As I understand it, at least in Michigan, the sidewalk is considered an easement. The city has the right to declare it public space, but it is ultimately your responsibility to maintain it.

If you choose to not maintain it (shoveling, salting, repairing) then you can and will be held financially responsible for any injuries incurred on that section of your property.

In the same vein, out here in Countryside, MI, the natural gas company had an easement on our property for a pipeline. Although we owned the property and paid taxes on it, by contractual obligation we were not permitted to actually DO anything on our property (planing trees, building a fallout shelter) that might damage the pipeline.

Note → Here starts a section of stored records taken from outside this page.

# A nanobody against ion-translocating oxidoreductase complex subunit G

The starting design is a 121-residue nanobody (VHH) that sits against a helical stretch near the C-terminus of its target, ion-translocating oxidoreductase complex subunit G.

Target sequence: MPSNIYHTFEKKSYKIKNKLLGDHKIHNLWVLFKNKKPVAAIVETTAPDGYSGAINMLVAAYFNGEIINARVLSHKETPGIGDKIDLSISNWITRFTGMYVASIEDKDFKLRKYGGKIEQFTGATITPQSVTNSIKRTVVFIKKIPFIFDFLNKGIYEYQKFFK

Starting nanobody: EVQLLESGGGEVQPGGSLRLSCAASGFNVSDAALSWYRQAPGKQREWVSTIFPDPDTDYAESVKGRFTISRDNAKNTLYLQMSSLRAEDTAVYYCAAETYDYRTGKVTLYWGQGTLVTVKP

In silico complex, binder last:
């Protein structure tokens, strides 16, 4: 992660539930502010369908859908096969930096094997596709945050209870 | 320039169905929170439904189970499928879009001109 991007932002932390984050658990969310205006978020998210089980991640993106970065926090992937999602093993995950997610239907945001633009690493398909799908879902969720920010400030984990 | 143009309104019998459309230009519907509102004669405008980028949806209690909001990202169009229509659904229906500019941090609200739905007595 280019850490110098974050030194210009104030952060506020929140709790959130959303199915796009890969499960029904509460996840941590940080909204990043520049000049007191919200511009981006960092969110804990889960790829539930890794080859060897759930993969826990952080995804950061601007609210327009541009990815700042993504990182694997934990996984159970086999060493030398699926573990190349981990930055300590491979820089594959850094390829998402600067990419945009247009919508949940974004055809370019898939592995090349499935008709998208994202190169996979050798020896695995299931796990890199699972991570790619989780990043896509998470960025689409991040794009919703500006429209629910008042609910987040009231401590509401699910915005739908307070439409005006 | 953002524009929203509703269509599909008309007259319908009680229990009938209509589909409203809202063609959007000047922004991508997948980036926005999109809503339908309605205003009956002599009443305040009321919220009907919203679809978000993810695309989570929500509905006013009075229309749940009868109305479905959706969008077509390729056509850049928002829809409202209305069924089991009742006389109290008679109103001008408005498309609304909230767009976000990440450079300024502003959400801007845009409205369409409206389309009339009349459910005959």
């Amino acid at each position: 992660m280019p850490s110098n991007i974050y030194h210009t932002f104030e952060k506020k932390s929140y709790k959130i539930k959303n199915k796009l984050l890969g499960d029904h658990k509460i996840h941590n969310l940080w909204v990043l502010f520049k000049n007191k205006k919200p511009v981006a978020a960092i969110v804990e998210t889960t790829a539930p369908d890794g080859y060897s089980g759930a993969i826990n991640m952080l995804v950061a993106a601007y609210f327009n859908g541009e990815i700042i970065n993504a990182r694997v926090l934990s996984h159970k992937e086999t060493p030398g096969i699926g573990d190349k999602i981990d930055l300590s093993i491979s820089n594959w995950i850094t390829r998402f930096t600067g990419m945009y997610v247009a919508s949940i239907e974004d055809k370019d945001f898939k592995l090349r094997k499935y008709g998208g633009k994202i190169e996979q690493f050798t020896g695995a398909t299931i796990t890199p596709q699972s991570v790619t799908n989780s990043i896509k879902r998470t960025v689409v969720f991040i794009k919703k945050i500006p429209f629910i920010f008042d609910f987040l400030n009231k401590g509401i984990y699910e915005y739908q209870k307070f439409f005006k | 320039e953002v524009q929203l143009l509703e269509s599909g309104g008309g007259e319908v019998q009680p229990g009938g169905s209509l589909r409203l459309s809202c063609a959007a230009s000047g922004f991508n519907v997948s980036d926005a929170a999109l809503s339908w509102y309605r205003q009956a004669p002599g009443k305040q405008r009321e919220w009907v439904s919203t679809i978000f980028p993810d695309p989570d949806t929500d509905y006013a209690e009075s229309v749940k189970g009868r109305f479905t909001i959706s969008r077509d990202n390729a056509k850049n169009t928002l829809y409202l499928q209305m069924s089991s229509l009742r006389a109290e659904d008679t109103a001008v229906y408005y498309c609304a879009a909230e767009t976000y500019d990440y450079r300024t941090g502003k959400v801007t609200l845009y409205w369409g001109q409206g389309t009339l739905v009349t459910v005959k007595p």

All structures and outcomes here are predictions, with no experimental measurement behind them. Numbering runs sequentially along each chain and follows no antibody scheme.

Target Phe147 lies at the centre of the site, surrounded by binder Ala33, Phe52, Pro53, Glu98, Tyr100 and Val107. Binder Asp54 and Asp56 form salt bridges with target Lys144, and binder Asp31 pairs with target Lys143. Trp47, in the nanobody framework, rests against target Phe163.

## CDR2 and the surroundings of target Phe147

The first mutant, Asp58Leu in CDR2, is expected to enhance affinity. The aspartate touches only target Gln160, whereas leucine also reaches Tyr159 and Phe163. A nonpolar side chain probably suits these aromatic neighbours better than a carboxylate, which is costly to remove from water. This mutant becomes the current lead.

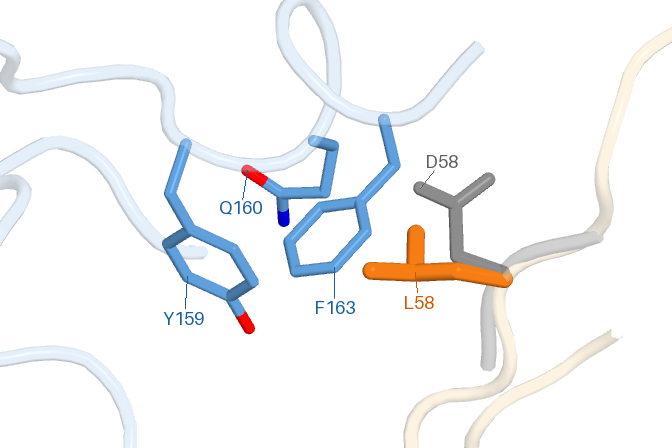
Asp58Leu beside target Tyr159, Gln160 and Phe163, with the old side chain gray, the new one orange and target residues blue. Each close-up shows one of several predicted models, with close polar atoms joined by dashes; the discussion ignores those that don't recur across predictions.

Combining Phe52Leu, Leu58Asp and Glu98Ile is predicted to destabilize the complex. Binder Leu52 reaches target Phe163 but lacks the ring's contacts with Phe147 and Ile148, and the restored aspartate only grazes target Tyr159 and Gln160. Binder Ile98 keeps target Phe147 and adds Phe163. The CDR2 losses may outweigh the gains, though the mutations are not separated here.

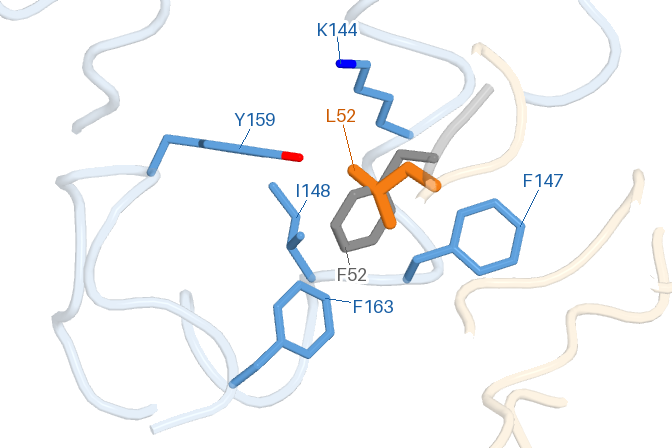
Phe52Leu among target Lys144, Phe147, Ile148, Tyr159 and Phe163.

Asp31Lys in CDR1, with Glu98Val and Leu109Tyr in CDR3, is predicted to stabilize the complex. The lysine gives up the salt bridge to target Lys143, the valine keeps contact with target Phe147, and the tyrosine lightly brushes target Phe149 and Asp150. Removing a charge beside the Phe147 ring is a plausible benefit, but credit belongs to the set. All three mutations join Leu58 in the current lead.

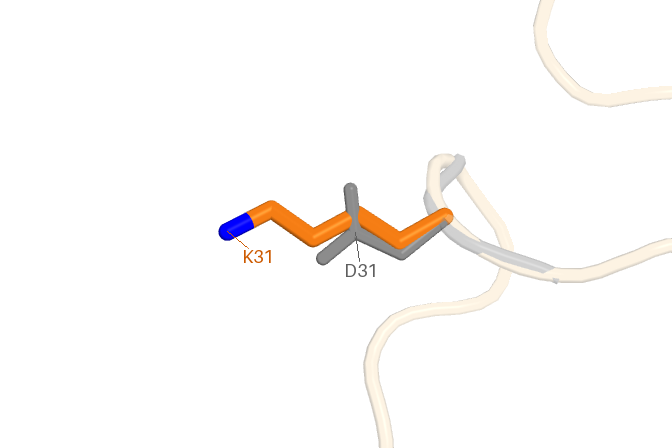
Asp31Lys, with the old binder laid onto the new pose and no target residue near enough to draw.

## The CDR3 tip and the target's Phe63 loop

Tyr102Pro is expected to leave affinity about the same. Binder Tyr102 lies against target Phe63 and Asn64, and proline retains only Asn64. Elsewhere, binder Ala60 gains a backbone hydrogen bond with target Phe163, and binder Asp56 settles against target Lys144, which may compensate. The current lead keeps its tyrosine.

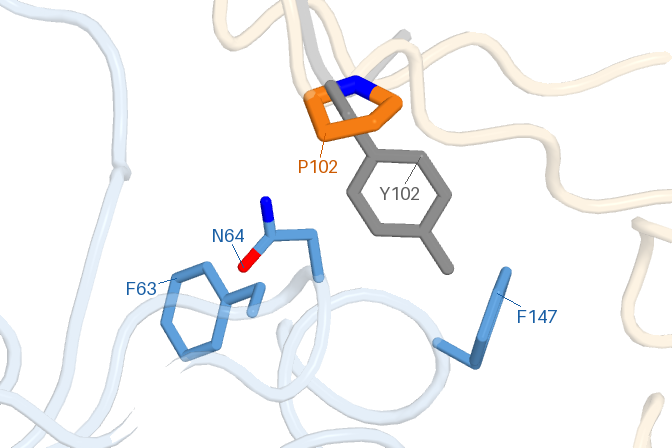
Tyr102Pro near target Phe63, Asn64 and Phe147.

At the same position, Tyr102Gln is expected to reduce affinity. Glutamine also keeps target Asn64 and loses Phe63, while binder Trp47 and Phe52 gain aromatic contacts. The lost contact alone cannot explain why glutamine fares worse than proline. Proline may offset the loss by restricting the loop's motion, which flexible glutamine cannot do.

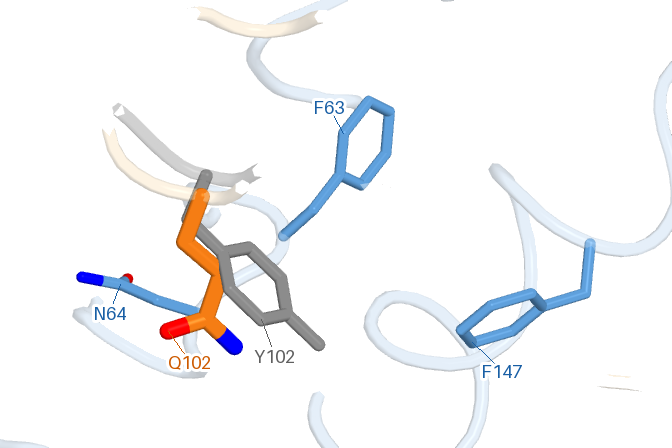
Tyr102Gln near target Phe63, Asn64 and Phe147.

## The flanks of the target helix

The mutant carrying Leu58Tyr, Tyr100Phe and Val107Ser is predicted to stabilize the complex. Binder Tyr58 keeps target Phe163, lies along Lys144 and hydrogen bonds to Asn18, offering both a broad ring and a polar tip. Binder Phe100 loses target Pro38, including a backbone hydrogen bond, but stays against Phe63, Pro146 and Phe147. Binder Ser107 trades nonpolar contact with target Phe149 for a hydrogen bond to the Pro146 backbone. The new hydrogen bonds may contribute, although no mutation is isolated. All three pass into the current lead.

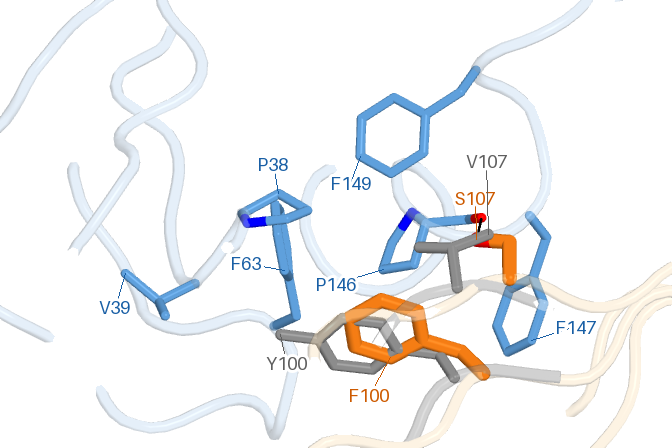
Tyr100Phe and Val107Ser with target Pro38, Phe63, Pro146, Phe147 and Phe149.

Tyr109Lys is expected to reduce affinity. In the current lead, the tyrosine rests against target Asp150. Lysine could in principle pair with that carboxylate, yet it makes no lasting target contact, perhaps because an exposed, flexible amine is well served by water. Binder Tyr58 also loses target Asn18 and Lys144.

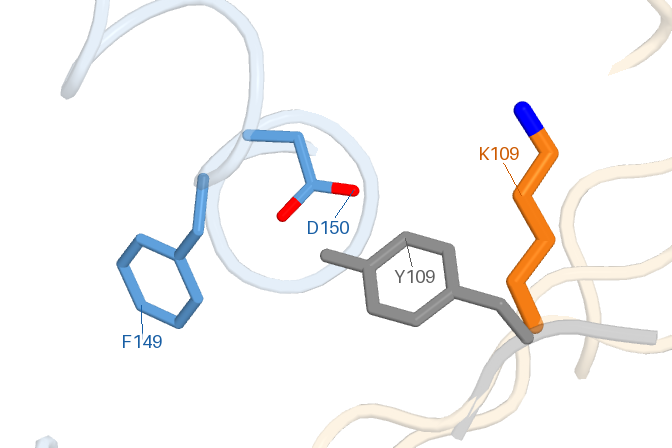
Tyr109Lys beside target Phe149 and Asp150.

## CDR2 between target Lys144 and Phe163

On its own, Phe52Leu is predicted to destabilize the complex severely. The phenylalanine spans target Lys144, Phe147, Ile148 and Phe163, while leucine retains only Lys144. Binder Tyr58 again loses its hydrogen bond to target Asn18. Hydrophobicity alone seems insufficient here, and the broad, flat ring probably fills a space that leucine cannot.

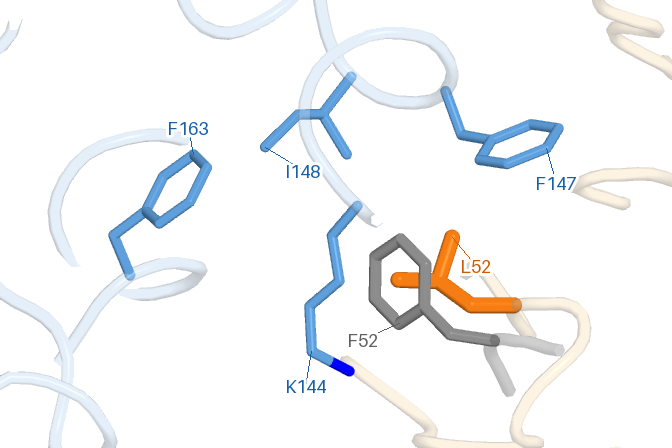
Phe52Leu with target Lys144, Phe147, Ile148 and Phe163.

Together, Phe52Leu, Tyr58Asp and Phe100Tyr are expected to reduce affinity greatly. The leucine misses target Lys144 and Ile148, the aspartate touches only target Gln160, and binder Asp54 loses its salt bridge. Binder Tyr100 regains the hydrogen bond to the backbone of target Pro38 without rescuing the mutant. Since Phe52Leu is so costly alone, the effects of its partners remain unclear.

The contractual agreement that you have with the city is the default one that everybody has upon moving to a given location. It's called The Law. You break it, you pay for it.

Clahna

DaddyBear said...

Growing up on the frozen tundra, there was a bit of public shaming of those who didn't clear away the snow, and the police weren't too proud to cite someone who wasn't doing their job.

It's one of the things that makes my wife crazy. As soon as the first flakes start sticking to the driveway, I'm out there with my shovel. Of course, down here in Indiucky, 9 times out of 10, it'll melt off in a day or so, but that's beside the point.

global village idiot said...

I can explain a bit about easements and rights-of-way. It's part of what I do for a living.

When you own property, it's best to say you own a bundle of rights to the property, the principal one being that of "occupation," or the right to be on it AND keep people off of it. You have others as well and if you want to look them up, feel free - listing them all would make this post unnecessarily long.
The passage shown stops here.